[Bug 10467] Making Microsoft .NET 2.0 to work in wine, based on example app FastMD5 1.4 for NET 2.0

wine-bugs at winehq.org wine-bugs at winehq.org
Sun Nov 18 16:23:56 CST 2007


http://bugs.winehq.org/show_bug.cgi?id=10467





--- Comment #10 from Anastasius Focht <focht at gmx.net>  2007-11-18 16:23:55 ---
Hello,

--- quote ---
I'm not sure why you quoting something that's available by scrolling up. But
just in case you need it, you can find it blow.
--- quote ---

I quote the way I like it.
Sometimes its better to respond/comment to _specific_ parts of posts than to
quote everything or nothing.

--- quote ---
You didn't read it right. And you did not search the commit log for _WHY_ Wine
does not use guard page.
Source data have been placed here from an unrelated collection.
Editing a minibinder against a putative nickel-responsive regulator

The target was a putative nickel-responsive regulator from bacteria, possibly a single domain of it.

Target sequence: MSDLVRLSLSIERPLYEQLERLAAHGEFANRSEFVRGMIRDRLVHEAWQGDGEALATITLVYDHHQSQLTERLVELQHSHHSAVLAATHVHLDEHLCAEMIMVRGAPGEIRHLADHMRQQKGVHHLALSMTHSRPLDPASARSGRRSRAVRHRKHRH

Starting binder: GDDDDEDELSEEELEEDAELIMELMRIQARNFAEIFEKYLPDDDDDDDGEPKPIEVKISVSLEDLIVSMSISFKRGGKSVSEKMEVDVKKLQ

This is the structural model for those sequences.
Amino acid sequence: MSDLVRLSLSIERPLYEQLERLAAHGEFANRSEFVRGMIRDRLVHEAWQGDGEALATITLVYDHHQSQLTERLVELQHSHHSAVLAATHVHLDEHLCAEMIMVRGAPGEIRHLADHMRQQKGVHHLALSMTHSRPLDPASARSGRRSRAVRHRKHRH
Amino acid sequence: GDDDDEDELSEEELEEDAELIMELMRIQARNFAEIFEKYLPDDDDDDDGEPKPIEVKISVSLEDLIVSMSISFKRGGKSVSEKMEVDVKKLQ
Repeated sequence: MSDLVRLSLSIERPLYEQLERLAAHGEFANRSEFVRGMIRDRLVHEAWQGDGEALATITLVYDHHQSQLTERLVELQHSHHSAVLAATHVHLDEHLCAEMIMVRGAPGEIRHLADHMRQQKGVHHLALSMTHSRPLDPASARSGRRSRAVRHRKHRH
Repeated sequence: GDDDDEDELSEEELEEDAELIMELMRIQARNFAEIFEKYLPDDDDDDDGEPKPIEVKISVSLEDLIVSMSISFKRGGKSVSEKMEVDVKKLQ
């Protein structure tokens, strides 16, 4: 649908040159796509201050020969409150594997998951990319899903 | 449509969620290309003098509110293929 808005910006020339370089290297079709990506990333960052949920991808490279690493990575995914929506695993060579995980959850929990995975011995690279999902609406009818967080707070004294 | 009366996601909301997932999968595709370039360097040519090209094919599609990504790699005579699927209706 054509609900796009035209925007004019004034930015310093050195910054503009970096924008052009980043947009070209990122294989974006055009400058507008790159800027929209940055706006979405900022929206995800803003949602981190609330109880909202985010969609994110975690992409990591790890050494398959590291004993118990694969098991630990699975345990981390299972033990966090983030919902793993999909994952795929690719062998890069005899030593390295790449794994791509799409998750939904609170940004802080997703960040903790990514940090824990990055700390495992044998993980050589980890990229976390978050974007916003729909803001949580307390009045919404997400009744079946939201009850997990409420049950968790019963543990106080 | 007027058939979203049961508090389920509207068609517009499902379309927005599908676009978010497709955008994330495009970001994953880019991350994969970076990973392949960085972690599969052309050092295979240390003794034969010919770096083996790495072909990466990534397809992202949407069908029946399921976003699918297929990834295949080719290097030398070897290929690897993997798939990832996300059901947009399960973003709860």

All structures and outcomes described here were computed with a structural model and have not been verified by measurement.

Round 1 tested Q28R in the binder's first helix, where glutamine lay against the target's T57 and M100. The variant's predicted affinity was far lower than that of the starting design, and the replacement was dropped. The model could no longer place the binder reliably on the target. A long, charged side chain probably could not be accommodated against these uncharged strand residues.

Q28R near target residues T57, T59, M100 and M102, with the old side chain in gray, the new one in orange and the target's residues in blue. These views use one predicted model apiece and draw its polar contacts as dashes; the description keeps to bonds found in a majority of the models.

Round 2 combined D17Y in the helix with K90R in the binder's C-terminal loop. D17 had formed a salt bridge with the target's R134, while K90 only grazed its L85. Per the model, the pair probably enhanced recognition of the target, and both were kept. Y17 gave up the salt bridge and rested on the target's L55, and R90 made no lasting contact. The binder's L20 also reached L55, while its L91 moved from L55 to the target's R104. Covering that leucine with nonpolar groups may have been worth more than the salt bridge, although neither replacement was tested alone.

You really should and also look at all the mentioned
bugs.
--- quote ---

Well I searched and found this last commit:

http://www.winehq.org/pipermail/wine-cvs/2005-December/019888.html

"ntdll: Don't use a real guard page at the bottom of the stack.
A no-access page is enough, we can't properly raise an overflow
exception anyway."

But I didn't found a discussion related to that message that explains "is
enough" and "can't properly raise stack overflow exception".

--- quote MSDN ---
If a thread in an application causes an EXCEPTION_STACK_OVERFLOW exception, the
thread has left its stack in a damaged state.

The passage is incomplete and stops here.